Budget 2019: As Finance Minister Nirmala Sitharaman is all set to present her maiden Union Budget for financial year 2019-2020 on July 5, expectations are high - not just from business industries but also among common citizens of the country. While it is the middle-income group with high expectations from Modi government 2.0 to lower the tax slabs, tax experts want the Finance Ministry to increase the overall tax exemption threshold or come up with some tax breakup slabs to reduce the strain on their household expenditure. Despite the Modi 1.0 government announced some major relief in tax slabs in the Interim Budget presented by the then Finance Minister Piyush Goyal on February 1, 2019, citizen expect some more sops largely on the income tax front.


Several industry experts believe that the focus of the government would be on boosting the economy which has seen a stiff decline in the past one year with announcement of some elemental tax sops for the middle class reeling under the pressure of expensive cost of living. Here's are few expected income tax changes that could be incorporated in the Union Budget 2019 by FM Sitharaman and her team:

Income Tax exemption limit:

Since the Modi 1.0 government has already given full tax rebate of up to Rs 5 lakh under Section 87A in the interim budget, it is unlikely that there will any other alteration in the exemption. However, citizen and industry bodies expect the government to hike the tax exemption threashold from the current Rs 2.5 lakh to at least Rs 3 lakh. Having said that, government might also opt to keep the tax exemption threshold unchanged keeping in mind the declining economic growth of the country.

Though increase in the tax exemption, if announced, will lead to a reduction in current tax base as more people will be exempted from paying income tax. With the government making it clear that it will focus on increasing country's tax base, such an announcement is highly unlikely.

Increase in tax deduction limit under section 80C for certain payments/investments:

The current deduction limit of Rs 1.5 lakh under section 80C for certain investments/payment has not changed in the last 5 years. Finance Ministry might consider increasing this limit to at least Rs 2 lakh, keeping in mind the increase in the cost of living and the need to boost savings.

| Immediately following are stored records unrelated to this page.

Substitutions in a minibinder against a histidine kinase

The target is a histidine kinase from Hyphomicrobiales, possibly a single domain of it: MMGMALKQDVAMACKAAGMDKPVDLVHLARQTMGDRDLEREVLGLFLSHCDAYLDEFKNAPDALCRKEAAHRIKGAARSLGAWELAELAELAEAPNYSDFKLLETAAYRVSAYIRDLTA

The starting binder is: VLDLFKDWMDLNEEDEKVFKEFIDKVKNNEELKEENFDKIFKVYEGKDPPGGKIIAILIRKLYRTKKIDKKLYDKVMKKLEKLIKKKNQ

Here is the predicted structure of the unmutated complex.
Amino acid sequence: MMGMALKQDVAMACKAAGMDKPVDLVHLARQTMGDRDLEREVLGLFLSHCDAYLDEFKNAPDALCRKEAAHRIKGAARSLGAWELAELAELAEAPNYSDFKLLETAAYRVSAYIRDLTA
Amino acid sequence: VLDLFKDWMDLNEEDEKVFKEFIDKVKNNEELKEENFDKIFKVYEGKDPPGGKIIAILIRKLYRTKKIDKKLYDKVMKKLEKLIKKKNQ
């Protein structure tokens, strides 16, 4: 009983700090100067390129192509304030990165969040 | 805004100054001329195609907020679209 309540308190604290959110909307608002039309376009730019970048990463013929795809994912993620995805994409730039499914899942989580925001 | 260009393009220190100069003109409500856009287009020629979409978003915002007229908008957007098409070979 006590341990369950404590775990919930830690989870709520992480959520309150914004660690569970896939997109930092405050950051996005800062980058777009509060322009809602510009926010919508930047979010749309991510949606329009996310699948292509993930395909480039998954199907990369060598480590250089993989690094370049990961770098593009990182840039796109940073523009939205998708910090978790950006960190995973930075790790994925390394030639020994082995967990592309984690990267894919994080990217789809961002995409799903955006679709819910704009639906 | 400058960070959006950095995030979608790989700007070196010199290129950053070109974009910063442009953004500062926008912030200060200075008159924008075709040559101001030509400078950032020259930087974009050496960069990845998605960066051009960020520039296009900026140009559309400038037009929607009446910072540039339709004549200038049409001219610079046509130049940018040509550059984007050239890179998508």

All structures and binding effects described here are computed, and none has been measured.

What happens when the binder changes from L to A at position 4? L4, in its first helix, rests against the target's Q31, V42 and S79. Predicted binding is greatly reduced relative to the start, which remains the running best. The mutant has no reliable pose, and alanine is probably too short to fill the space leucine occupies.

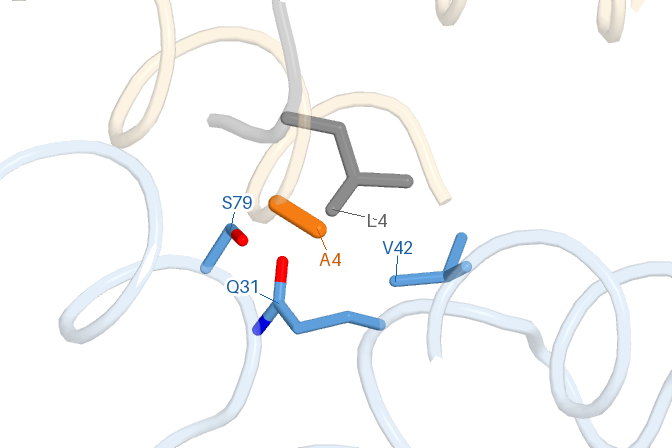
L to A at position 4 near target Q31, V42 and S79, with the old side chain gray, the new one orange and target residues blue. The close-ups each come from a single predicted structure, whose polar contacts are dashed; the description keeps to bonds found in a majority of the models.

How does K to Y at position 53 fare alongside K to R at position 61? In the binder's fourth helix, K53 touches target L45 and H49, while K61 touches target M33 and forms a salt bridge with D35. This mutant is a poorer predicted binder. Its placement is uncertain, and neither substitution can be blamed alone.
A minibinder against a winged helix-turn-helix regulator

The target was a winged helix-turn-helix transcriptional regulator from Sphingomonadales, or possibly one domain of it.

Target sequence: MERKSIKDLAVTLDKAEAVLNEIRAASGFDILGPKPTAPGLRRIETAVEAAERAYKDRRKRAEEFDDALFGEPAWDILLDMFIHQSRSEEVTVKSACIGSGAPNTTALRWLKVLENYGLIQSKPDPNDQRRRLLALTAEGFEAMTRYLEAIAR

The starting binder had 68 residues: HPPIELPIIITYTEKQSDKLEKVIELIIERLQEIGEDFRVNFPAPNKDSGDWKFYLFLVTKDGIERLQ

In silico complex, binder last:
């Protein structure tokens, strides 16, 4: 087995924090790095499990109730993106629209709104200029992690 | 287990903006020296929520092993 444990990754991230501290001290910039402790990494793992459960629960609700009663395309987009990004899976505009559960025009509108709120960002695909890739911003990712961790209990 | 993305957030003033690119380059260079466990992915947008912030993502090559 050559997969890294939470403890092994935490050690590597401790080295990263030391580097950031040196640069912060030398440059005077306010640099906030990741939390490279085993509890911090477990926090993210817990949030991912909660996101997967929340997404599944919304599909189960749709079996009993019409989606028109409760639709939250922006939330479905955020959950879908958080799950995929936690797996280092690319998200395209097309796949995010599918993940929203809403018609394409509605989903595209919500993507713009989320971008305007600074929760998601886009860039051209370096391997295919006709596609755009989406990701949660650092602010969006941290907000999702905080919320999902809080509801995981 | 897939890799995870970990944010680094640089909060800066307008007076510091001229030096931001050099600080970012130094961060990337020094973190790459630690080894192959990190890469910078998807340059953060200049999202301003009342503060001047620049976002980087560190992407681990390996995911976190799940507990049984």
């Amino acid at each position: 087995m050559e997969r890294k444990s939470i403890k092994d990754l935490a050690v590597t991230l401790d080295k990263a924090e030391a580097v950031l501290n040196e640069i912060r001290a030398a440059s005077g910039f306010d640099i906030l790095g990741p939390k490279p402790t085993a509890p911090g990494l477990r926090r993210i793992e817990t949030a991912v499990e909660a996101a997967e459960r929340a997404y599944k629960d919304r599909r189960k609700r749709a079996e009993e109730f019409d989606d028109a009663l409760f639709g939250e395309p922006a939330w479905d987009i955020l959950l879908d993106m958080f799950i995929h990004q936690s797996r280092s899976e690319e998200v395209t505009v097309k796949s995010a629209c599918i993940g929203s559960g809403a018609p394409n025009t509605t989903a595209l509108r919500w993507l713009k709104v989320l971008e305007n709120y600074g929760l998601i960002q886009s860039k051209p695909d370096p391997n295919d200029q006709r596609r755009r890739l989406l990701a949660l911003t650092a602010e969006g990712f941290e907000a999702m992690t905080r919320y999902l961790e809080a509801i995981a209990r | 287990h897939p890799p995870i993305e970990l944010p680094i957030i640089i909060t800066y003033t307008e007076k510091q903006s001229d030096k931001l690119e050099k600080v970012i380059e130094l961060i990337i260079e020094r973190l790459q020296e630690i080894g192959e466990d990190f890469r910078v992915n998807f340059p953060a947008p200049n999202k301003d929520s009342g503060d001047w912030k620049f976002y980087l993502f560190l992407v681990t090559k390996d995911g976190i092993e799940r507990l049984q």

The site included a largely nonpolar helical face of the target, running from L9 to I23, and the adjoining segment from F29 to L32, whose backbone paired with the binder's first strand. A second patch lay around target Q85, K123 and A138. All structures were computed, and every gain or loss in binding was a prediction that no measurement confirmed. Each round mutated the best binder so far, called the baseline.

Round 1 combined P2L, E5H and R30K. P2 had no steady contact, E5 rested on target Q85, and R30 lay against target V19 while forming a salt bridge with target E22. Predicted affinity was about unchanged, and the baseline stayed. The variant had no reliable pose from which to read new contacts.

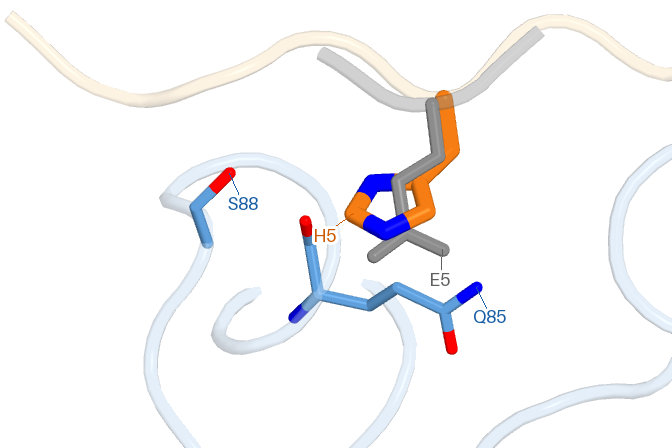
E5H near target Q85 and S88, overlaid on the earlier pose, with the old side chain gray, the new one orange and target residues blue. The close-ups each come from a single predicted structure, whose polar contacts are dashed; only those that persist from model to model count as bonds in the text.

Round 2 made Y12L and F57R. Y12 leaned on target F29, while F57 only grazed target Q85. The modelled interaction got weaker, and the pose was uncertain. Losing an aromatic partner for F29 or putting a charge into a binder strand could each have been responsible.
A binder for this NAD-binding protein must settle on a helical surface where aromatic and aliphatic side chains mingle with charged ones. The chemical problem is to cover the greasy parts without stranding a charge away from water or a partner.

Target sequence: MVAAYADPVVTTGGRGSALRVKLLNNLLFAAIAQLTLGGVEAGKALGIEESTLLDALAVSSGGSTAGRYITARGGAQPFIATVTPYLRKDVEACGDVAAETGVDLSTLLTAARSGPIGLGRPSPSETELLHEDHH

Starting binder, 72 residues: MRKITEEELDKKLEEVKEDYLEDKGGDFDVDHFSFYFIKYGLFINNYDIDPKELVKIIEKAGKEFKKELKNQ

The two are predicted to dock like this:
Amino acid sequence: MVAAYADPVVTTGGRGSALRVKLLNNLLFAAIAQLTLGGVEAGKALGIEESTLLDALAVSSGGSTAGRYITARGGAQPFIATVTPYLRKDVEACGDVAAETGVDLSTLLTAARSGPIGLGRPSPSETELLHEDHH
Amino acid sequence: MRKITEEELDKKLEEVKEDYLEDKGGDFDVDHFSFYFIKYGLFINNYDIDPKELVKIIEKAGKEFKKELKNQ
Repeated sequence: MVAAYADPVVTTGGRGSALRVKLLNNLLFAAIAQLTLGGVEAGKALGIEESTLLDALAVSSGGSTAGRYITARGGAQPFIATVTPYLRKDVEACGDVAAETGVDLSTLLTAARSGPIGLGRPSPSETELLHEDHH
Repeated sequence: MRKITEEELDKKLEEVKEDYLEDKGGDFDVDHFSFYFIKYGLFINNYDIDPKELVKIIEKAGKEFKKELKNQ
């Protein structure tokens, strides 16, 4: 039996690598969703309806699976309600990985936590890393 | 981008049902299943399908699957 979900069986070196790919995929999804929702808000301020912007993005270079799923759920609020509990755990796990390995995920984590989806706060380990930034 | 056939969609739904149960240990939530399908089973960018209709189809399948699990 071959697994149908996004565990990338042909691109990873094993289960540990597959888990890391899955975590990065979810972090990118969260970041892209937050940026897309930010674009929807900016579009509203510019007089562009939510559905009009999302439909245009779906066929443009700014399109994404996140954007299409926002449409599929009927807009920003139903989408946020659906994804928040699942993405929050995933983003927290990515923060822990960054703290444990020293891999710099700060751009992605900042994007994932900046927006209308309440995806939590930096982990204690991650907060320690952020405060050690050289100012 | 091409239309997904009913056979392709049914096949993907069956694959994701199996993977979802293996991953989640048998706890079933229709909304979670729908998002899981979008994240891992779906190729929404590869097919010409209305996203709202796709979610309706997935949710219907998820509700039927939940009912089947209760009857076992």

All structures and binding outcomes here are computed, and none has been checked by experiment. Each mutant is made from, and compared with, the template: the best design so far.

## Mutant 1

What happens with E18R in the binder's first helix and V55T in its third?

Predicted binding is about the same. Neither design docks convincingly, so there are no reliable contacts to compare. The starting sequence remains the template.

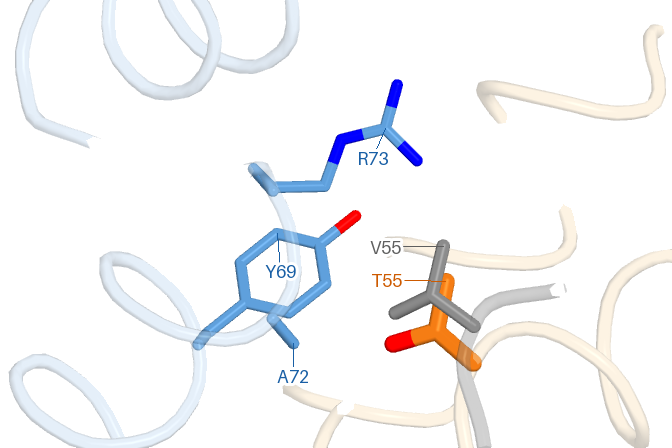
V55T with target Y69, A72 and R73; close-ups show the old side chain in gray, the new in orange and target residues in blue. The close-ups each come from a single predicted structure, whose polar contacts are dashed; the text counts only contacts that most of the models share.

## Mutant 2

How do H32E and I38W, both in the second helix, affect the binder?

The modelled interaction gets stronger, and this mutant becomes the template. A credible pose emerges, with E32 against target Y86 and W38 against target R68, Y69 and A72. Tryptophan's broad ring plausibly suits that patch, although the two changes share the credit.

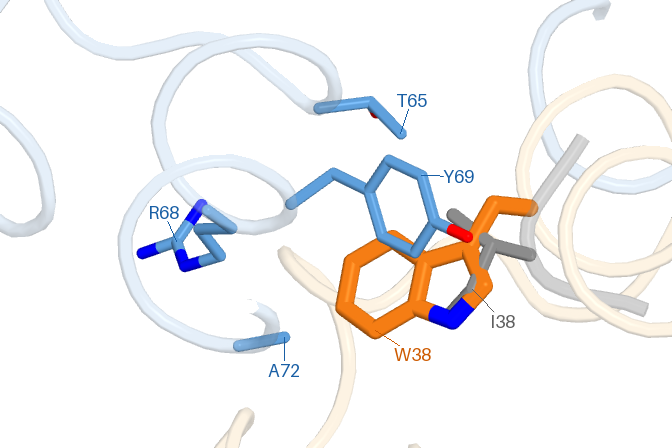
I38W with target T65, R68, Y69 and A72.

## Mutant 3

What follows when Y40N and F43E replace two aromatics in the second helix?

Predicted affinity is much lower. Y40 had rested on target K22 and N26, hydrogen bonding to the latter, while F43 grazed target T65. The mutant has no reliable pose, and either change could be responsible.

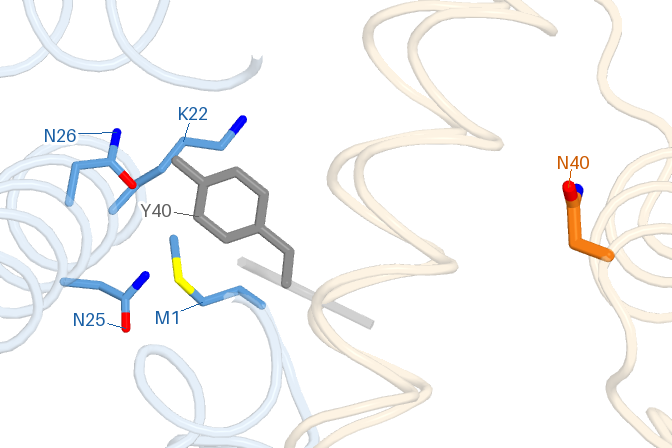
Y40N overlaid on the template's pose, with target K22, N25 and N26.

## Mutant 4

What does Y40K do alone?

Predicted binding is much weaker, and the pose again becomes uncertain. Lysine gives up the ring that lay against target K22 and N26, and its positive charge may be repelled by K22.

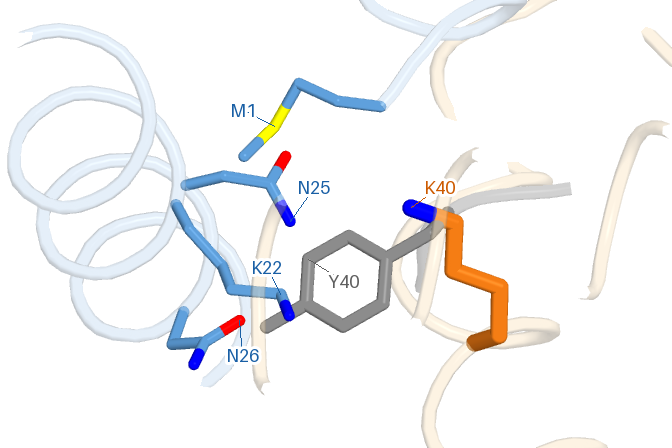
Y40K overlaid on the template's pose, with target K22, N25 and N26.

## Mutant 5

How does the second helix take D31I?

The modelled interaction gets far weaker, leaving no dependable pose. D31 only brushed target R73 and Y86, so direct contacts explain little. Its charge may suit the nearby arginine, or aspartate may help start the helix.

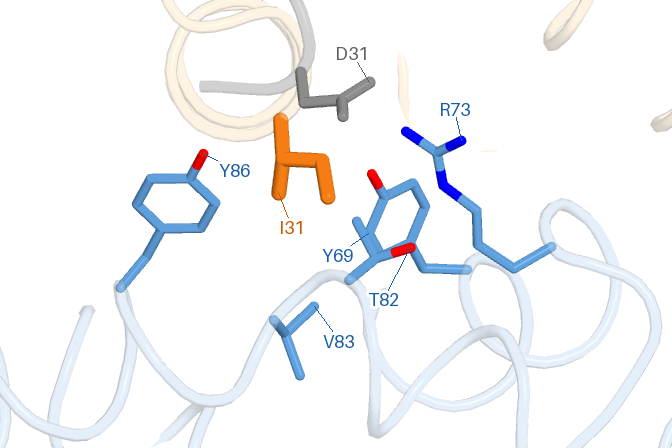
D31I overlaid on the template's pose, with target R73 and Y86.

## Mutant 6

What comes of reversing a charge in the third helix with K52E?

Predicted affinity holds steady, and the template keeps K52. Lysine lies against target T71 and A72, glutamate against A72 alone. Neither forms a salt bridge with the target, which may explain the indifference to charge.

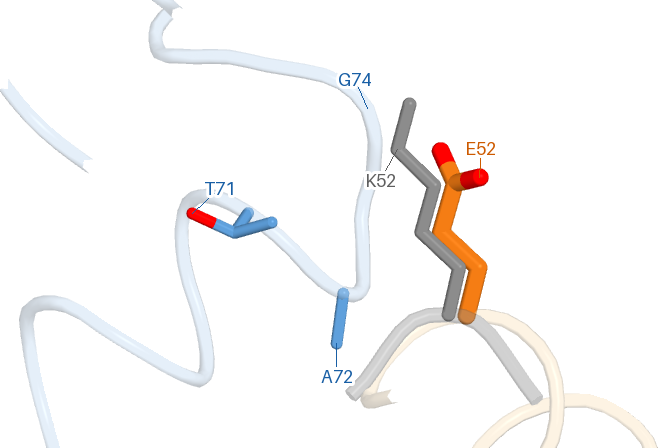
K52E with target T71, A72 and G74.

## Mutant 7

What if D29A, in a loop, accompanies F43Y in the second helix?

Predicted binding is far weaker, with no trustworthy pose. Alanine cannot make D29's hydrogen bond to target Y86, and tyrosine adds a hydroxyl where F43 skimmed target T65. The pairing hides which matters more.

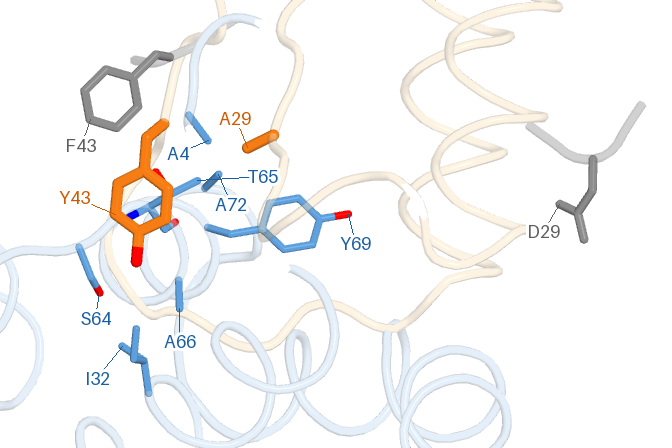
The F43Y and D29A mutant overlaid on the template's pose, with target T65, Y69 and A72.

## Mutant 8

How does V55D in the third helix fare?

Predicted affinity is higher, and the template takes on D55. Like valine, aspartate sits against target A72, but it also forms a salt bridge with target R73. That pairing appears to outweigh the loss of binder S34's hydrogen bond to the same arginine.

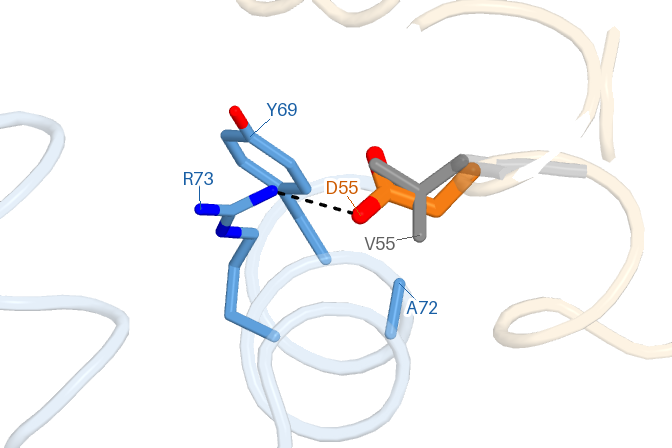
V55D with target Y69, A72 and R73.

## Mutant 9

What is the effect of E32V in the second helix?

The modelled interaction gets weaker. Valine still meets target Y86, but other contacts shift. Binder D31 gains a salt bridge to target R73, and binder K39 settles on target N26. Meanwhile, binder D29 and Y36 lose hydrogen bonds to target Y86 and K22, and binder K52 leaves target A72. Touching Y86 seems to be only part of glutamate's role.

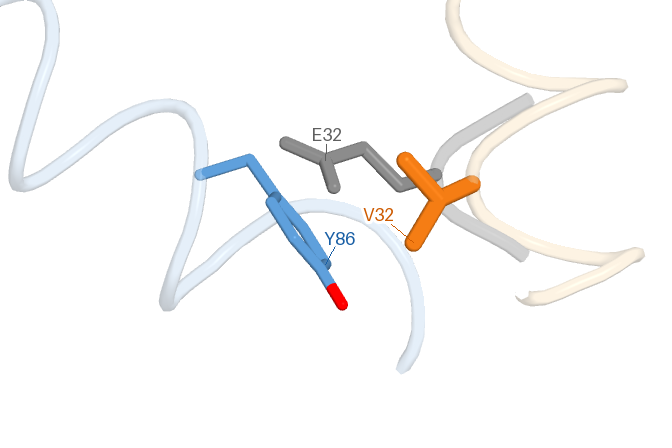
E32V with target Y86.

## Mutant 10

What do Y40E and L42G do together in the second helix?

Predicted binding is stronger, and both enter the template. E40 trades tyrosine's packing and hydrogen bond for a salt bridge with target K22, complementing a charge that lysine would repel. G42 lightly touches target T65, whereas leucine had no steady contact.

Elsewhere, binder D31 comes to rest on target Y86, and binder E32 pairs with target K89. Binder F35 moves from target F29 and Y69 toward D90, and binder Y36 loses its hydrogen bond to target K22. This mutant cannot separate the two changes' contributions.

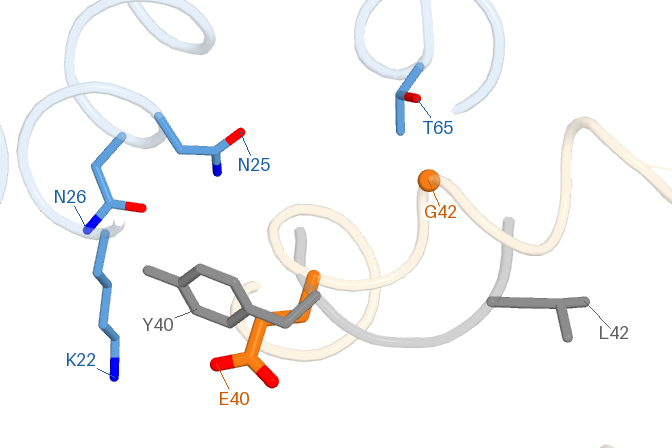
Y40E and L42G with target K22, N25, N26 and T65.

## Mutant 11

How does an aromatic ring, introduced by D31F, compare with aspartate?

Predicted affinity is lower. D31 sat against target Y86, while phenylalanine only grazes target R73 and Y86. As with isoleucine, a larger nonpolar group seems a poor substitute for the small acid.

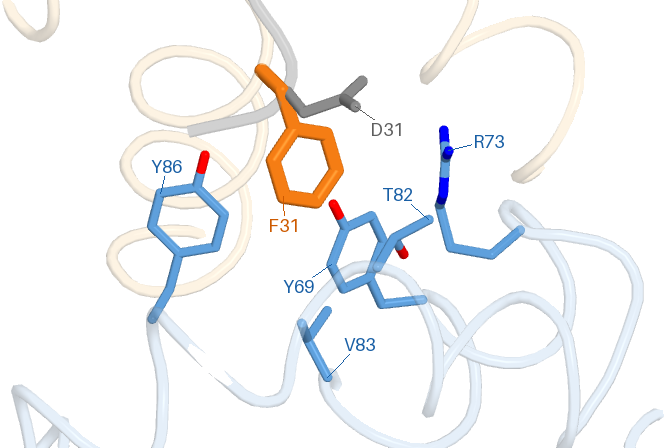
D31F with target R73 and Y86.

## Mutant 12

The increase in tax deduction limit will allow people save more tax on investments made under Section 80 C of the Income Tax Act. Such investments include: Public Provident Fund (PPF),  Employees' Provident Fund (EPF), National Savings Certificate (NSC), Fixed Deposits and National Pension Scheme (NPS).

Deduction for payment of interest on housing loan:

The government is giving signification focus on PM Narendra Modi's flagship housing scheme 'Housing for all' by 2022. Further, in order to give a boost to the ailing housing sector, the Finance Ministry might consider increasing the limit of deduction for payment of interest on housing loans from Rs 2 lakh to Rs 3 lakh. As per the current rule, people can claim a maximum deduction up to Rs 2 lakh under Section 24B of the Income Tax Act.

Reintroduction of investment in Tax Saving Infrastructure Bonds:

With an aim to provide world class infrastructure to its citizens, the government may consider re-introduction of the deduction for investment in infrastructure bonds up to Rs 50,000. The deduction for investment on such bonds was given to the extent of Rs 20,000 in FY 2010-11 and FY 2011-12. However, the same was subsequently withdrawn.

This could help the government raise capital through government entities for infrastructure projects. These bonds are called 'tax-free' as the interest earned on them is not taxable.